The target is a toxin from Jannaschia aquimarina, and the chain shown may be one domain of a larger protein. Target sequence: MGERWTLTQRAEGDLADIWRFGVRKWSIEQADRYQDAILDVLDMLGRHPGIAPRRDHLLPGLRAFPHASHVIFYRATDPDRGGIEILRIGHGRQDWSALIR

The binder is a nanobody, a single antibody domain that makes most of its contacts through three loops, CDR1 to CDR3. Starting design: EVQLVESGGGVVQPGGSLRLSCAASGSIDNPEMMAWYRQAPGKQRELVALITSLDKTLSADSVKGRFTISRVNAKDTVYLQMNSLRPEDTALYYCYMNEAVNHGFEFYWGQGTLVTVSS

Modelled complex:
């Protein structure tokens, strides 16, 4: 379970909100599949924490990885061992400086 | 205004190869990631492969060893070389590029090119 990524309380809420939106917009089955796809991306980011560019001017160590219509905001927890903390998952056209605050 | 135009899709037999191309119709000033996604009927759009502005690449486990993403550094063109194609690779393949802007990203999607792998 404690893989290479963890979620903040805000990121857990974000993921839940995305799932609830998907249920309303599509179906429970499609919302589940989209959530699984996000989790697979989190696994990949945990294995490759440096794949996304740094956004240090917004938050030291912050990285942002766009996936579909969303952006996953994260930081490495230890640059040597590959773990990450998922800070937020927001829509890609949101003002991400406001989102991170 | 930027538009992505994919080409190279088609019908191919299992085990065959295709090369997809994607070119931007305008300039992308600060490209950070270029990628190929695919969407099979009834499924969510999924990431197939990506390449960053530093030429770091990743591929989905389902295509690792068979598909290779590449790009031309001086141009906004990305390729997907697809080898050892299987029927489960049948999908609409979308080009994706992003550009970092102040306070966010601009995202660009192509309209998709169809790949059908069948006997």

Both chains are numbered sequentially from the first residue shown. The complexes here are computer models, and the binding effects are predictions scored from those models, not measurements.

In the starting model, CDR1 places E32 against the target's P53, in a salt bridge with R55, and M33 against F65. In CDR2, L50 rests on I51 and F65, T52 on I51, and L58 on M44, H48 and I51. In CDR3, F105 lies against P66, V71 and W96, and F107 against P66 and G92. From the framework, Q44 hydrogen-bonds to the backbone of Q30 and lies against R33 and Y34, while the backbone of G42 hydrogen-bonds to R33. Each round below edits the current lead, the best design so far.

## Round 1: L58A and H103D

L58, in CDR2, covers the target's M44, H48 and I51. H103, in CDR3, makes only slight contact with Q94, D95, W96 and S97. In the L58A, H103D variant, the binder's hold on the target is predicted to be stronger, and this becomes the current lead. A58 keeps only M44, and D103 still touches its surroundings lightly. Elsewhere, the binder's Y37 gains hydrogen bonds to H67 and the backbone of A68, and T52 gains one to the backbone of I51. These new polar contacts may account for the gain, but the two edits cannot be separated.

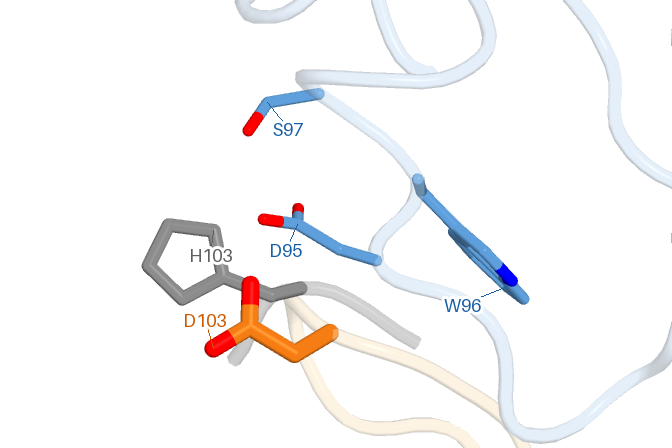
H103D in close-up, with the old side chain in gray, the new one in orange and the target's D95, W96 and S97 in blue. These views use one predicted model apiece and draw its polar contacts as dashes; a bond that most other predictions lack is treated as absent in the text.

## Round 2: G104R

- [What is being asked]
Tally every line in the listing above that contains "shown", then state only the total.

- [Output for this task]
2